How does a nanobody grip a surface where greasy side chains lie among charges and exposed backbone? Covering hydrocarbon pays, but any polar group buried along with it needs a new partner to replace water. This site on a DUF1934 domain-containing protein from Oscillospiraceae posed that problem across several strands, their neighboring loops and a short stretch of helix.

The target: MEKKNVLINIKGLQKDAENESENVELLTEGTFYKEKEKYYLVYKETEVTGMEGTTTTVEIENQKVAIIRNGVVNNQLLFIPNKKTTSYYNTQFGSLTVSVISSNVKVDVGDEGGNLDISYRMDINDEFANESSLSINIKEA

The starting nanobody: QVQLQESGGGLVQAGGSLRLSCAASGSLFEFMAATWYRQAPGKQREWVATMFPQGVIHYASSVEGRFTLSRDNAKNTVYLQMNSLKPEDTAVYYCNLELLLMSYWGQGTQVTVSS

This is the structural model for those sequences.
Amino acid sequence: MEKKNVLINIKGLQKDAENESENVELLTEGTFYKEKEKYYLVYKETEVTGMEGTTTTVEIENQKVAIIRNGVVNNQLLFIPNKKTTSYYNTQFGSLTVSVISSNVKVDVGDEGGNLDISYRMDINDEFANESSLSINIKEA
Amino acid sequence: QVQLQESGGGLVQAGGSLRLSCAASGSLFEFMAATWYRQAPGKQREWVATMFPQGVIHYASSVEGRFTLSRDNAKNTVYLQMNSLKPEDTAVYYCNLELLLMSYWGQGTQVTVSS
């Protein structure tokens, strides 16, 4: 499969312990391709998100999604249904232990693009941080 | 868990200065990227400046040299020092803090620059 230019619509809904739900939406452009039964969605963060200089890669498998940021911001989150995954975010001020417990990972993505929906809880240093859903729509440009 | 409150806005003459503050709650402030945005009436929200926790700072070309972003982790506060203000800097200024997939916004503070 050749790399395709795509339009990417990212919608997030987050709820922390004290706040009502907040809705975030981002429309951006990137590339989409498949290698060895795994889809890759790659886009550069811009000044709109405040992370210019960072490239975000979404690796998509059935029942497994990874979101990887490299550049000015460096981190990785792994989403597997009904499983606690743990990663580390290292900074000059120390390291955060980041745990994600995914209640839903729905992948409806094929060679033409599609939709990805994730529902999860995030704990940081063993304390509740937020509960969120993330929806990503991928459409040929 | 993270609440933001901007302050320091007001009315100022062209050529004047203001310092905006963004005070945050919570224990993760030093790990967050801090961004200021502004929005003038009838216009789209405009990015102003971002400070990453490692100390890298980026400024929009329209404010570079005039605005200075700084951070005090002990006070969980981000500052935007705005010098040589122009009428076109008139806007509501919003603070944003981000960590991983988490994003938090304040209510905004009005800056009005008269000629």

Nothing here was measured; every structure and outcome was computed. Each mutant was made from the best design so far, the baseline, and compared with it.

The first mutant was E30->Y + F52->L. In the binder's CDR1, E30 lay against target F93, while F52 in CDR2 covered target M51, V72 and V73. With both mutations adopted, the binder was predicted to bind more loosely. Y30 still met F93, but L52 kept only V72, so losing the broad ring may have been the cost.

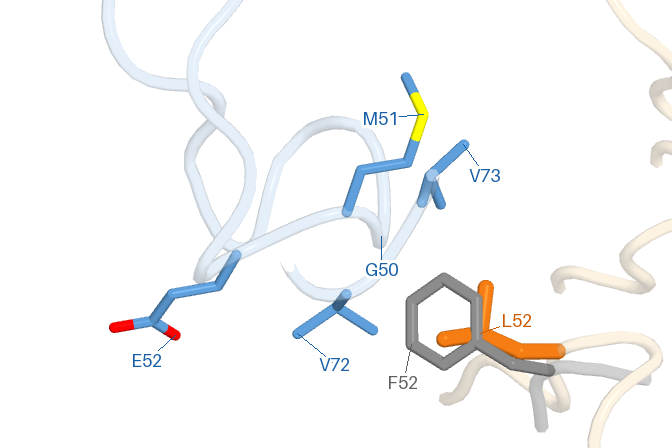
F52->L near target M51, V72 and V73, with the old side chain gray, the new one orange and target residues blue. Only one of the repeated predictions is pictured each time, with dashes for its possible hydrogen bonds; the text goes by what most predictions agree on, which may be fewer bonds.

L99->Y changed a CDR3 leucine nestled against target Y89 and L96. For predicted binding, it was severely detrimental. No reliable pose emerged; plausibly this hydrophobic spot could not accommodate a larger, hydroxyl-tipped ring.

* _TASK STATEMENT_: Reproduce, exactly and only, the lines running from the one with "F52->L near target" to the end of the listing above.

* _YOUR RESPONSE_:
F52->L near target M51, V72 and V73, with the old side chain gray, the new one orange and target residues blue. Only one of the repeated predictions is pictured each time, with dashes for its possible hydrogen bonds; the text goes by what most predictions agree on, which may be fewer bonds.

L99->Y changed a CDR3 leucine nestled against target Y89 and L96. For predicted binding, it was severely detrimental. No reliable pose emerged; plausibly this hydrophobic spot could not accommodate a larger, hydroxyl-tipped ring.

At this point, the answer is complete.